The last few years have seen no shortage of claims that skills shortages are undermining the prospects of various industries.
For instance, the Financial Times recently bemoaned the shortage of workers in “cleantech” manufacturing. The article explains that the chipmaking industry, in particular, is struggling to find qualified workers, and many companies are launching their own training programs to try to address the shortage.
Such stories have become so pervasive that the assumption that skills shortages exist has been taken as read, but what if that isn’t the case? In Open Talent, Harvard’s John Winsor and Jin Paik propose a different perspective on the matter.
They argue that while many have taken the so-called Great Resignation as a sign that talent is permanently in short supply. The reality is that there is often plenty of talent, it’s just not interested in working for you under the old rules of work.
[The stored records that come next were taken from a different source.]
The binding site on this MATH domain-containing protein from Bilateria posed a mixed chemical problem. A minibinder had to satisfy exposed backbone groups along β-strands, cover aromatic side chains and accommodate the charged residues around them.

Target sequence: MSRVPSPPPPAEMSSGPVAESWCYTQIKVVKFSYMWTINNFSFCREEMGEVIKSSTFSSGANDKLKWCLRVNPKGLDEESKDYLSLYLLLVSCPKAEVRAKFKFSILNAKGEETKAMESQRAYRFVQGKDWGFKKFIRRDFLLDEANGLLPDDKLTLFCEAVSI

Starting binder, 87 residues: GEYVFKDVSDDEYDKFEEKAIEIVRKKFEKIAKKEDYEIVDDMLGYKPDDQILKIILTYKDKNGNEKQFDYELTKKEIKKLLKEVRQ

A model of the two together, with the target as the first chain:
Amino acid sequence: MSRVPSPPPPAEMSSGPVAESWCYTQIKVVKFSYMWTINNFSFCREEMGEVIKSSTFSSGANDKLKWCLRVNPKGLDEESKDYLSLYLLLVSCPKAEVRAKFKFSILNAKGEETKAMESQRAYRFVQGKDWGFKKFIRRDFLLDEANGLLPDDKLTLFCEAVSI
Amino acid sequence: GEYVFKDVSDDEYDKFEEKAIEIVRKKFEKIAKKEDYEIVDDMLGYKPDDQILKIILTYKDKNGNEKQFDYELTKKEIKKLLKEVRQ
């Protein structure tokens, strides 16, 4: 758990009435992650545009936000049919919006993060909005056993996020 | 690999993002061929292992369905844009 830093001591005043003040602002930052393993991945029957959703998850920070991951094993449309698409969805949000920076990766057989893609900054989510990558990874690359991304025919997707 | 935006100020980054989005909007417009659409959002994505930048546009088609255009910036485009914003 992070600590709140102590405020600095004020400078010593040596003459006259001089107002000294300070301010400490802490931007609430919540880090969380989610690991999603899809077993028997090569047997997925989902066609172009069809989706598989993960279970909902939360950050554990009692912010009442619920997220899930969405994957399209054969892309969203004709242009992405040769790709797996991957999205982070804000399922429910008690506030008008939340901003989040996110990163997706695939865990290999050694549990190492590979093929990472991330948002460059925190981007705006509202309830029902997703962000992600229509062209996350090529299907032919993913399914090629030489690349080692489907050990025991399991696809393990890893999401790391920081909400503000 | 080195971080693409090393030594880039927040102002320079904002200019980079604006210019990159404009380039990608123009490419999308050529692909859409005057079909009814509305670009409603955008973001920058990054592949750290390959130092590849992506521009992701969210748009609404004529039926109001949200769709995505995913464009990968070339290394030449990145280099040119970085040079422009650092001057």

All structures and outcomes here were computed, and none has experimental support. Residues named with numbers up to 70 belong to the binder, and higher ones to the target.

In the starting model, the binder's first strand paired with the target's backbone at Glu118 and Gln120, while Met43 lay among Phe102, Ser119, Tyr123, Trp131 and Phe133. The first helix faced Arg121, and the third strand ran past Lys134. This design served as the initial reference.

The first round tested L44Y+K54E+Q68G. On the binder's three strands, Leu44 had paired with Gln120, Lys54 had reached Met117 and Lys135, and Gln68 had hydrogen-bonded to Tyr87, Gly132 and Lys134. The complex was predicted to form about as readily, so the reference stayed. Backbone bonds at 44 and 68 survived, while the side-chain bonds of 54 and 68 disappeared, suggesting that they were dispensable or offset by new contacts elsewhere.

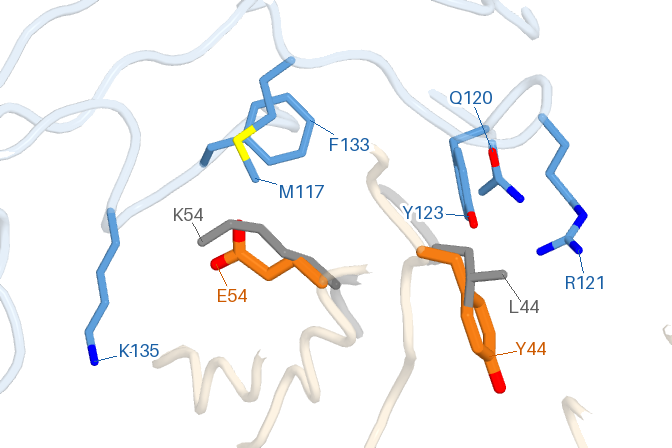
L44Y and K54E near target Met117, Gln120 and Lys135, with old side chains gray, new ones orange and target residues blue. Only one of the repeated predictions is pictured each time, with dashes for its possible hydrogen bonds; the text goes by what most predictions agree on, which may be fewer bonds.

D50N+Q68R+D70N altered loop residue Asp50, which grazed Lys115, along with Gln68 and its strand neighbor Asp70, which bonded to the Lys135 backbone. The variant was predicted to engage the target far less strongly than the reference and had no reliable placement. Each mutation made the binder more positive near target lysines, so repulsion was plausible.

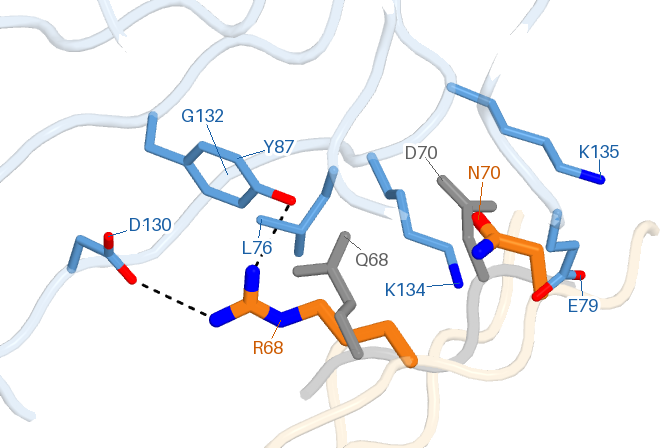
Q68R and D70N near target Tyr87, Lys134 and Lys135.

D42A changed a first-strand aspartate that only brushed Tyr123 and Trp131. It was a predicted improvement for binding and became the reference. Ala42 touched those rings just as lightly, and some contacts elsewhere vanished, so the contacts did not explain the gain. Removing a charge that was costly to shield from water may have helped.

They cite the tens of millions of people who have migrated onto freelance platforms, such as TopCoder and UpWork, and are interested in gig-based work rather than a salaried position. It creates a situation where, to paraphrase Sun Microsystem’s Bill Joy, the most talented people just work for someone else.
“We’re living in an age of abundant talent,” Winsor and Paik explain. “But before companies can fully tap into it, their leaders must create a dynamic culture that thinks critically about tasks rather than talent.”
Too often, organizations and HR managers have fallen into the trap of viewing things through the lens of talent that is “owned” by the organization, and they then try and gainfully employ those people as best as they can.
A better approach, Winsor and Paik believe, is to instead look at the tasks that need to be completed and then look at the people required to perform those tasks. These tasks could be fulfilled by tapping into the external talent platforms, or they could be fulfilled by tapping into the latent capabilities of your existing workforce.
Elance was founded way back in 1998, but it was only in 2013, when it merged with oDesk to form Upwork, that the business truly took off. The platform now has over 18 million freelancers, most of whom have a college degree. It’s one of around 800 different talent marketplaces allowing companies to tap into talent from around the world, including Fiverr, 99designs, and Toptal.
Winsor and Paik explain, however, that while many of the Fortune 500 utilize these platforms to find talent, they tend to utilize them under the radar. In other words, it’s a case of individual managers acting independently of their HR teams and recruiting talent for their particular needs. It’s not a case of a formalized HR policy to tap into what they refer to as “external talent clouds.”
This is despite the fact that hiring talent from such platforms is often more efficient and more cost-effective than using a salaried, contingent workforce solution.
Similar abundance often exists within an organization, where the full talents of the workforce are seldom exploited due to the narrow confines of specialized job roles.
Winsor and Paik explain that when companies can invest in talent management to create internal marketplaces that allow people the flexibility to contribute their talents as and where they see fit, a huge amount of untapped potential gets unearthed.
What’s more, doing so can also help to break down silos, improve employee engagement and retention, and also encourage learning. A growing number of platforms exist to enable this, but cultures often inhibit managers and employees from engaging in such a fluid and flexible approach.
They argue that we can learn a lot from entrepreneurs, who, in the early days of their business, are often forced to take such an approach. This can be both internally, where talent is deployed wherever it is most needed, and externally, where tapping into the contingent workforce offers a cost-effective way of scaling up the workforce.
“Many entrepreneurs have already reframed their focus and recognize that talent is abundant,” they explain. “With the development of labor platforms, entrepreneurs can build small companies by using open talent principles in the digital space. Enterprise leaders need to imagine how the talent solution world goes beyond what exists in the organization today.”
If they can do this, leaders might come to realize that talent shortages are perhaps a matter of limited imagination rather than an actual shortage. By looking both internally and externally, they can find all the talent they need.